Krisis ekonomi yang terjadi di Venezuela semakin membuka mata saya bahwa Jokowi adalah sosok yang tepat menjadi presiden Indonesia di tahun 2014. Jika bukan Jokowi yang jadi presiden, bukan mustahil Indonesia akan mengalami krisis ekonomi yang cukup parah, meskipun tidak separah Venezuela.
Venezuela sebenarnya adalah negara yang kaya. Venezuela memiliki cadangan minyak terbesar di dunia. Krisis yang dialami Venezuela ini sebenarnya sudah dimulai sejak tahun 2013, yakni sejak kematian mantan Presiden Venezuela, Hugo Chavez.

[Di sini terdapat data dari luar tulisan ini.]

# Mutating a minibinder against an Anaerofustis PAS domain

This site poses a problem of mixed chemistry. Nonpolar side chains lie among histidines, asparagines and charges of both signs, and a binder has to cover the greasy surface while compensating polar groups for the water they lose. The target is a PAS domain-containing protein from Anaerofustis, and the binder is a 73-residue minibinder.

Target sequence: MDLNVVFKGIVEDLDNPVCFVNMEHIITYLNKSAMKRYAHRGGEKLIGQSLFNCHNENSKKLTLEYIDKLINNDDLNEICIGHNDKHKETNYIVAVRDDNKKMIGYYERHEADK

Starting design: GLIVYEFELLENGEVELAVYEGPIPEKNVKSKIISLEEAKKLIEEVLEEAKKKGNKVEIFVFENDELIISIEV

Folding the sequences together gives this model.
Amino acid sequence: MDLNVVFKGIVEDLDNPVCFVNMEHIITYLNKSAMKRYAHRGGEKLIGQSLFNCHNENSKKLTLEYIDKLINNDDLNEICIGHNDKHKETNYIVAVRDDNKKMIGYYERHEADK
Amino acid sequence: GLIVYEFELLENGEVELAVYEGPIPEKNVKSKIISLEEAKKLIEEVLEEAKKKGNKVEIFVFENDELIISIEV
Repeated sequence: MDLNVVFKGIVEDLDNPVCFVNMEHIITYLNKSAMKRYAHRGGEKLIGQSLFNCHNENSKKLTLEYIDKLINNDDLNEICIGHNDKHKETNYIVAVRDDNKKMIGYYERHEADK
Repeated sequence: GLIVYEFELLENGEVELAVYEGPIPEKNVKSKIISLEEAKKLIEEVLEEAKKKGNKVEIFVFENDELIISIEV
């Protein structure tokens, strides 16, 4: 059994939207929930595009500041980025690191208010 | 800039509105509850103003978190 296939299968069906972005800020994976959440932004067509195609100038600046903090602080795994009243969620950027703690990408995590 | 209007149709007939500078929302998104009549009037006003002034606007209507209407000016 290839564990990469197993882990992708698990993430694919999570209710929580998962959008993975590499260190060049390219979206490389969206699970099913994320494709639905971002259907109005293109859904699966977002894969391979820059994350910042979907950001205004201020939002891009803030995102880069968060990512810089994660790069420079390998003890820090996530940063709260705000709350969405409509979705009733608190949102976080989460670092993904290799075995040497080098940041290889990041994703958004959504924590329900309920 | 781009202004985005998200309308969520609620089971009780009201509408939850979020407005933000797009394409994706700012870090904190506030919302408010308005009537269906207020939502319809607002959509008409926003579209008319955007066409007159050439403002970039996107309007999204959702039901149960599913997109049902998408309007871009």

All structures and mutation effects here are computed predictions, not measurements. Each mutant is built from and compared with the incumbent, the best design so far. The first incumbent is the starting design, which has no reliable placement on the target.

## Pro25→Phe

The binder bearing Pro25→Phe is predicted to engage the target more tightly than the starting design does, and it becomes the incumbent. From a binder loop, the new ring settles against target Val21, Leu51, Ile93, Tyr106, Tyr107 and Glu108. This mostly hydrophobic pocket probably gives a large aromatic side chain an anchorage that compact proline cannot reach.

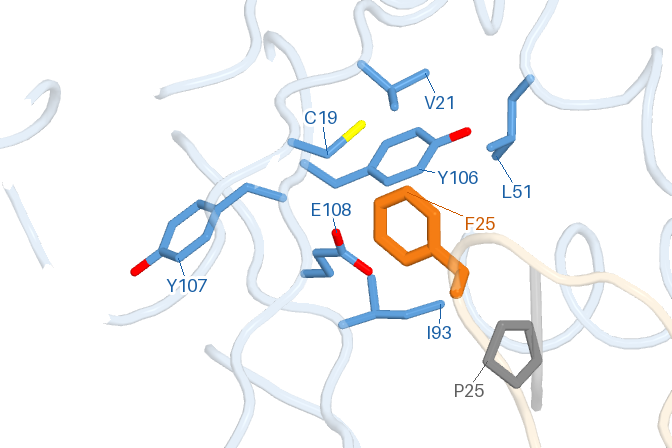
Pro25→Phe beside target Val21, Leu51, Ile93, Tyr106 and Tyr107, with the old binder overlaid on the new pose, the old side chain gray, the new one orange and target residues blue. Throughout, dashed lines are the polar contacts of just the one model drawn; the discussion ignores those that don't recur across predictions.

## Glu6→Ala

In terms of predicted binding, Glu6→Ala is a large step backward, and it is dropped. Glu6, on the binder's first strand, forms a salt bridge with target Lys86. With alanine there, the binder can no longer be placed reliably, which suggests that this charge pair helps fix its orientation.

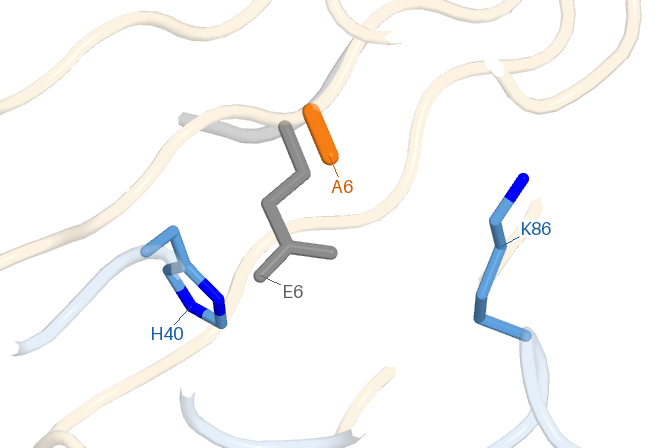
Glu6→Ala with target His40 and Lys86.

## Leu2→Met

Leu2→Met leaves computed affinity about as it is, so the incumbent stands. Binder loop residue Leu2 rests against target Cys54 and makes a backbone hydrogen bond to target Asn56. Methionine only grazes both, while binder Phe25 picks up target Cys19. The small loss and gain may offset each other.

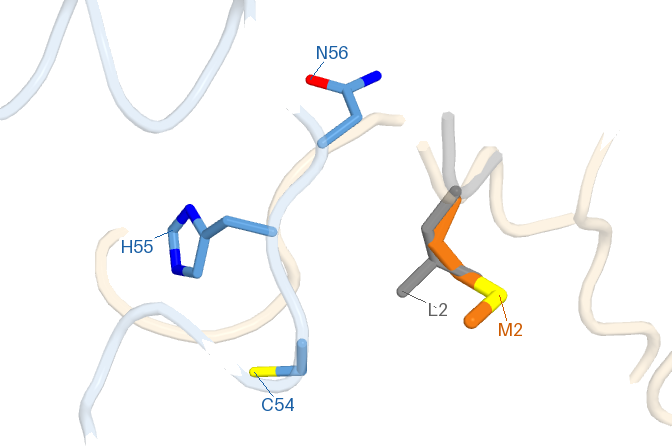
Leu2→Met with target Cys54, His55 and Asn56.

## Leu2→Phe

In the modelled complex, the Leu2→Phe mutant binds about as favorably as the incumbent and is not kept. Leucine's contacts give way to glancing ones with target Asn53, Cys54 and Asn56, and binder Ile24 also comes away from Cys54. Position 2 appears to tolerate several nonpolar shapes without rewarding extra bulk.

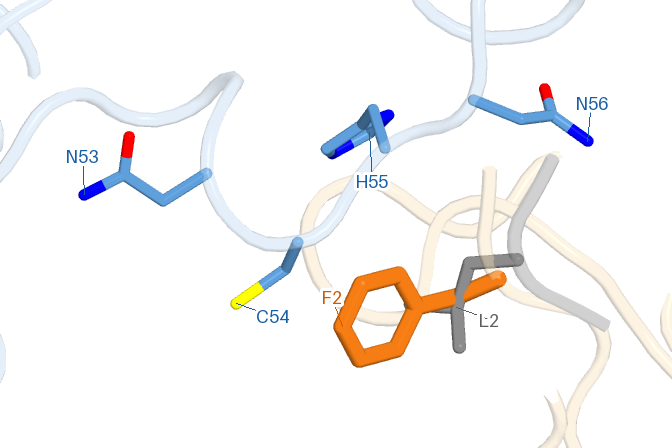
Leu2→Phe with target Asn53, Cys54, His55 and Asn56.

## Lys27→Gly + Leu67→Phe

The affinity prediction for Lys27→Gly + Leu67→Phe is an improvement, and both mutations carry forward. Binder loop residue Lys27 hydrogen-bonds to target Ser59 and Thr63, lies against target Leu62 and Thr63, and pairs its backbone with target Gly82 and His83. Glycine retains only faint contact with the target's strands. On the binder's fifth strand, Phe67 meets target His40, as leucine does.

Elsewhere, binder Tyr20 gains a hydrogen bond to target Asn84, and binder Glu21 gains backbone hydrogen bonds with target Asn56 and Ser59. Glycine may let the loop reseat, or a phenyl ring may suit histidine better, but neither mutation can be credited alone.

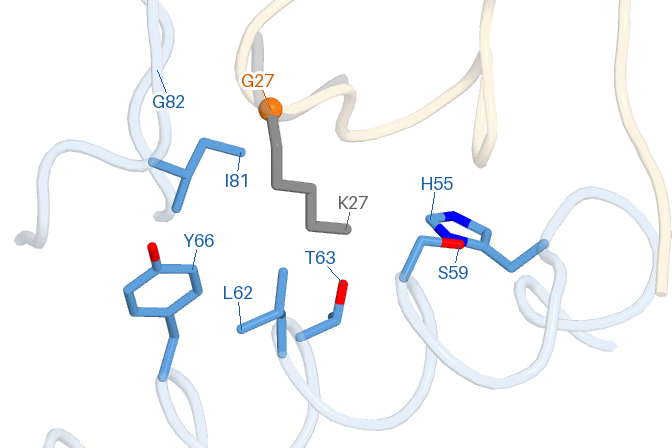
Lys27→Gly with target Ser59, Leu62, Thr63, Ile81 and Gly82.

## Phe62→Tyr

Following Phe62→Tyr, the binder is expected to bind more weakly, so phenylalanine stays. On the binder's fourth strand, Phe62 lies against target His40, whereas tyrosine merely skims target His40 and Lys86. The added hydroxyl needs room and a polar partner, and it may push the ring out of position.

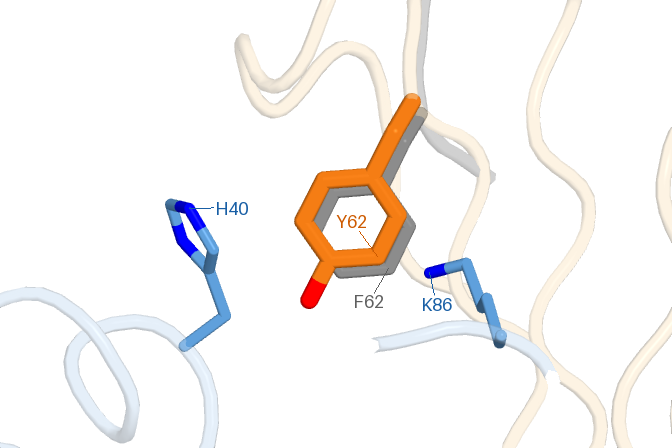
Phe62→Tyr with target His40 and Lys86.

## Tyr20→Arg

Namun di tahun ini, Venezuela berada di ambang kehancurannya karena tingkat inflasi yang sangat tinggi, Semua rakyatnya kesulitan memenuhi kebutuhan hidup mereka.

Salah satu faktor yang dituding sebagai biang keladi krisis ekonomi di Venezuela adalah pemerintah yang terlalu ‘baik’ ke rakyat. Diantara beberapa faktor kehancuran Venezuela adalah sebagai berikut:

Pertama, terlalu mengandalkan sektor minyak. Sekitar 95% pemasukan Venezuela berasal dari ekspor minyak. Saat harga minyak dunia sedang tinggi, pemasukan negara sangat besar, Namun ketika harga minyak turun, pemasukan Venezuela turun. Parahnya, pemerintah tidak melirik lahan pertanian sebagai alternatif sumber penghasilan Venezuela.

Alasan presiden Venezuela, Hugo Chavez karena merasa kondisi ekonomi Venezuela baik-baik saja.Akibatnya, Venezuela murni hanya bergantung pada penjualan minyak ke luar negeri. Dana terus dikucurkan untuk rakyat. Tanpa disadari Chavez, bahwa ini adalah bunuh diri perlahan.

Kedua, Hugo Chaves terlalu baik ke rakyat. Sejak Hugo Chavez berkuasa di tahun 1999, ia langsung menerapkan kebijakan untuk menyetarakan ekonomi rakyat. Sebagian besar keuntungan negara dari penjualan minyak dialokasikan untuk program sosial gratis bagi rakyat. Termasuk subsidi dan usaha-usaha mengentaskan kemiskinan.

Selepas Chavez mengkat, Maduro menggantikannya dan meneruskan program subsidi ala Chavez. Tahun 2016, harga minyak dunia turun drastis dan penghasilan Venezuela terpangkas habis. Kas pemerintah kosong bahkan defisit, karena program untuk rakyat tetap dijalankan.

Maduro mengambil keputusan salah. Bukannya mencari solusi dengan menambah lini produk ekspor, dia malah mencetak uang sebanyak mungkin. Nilai tukar bolivar melorot tajam. Inflasi tak terkendali dan tingkat harga barang naik hingga 1000%.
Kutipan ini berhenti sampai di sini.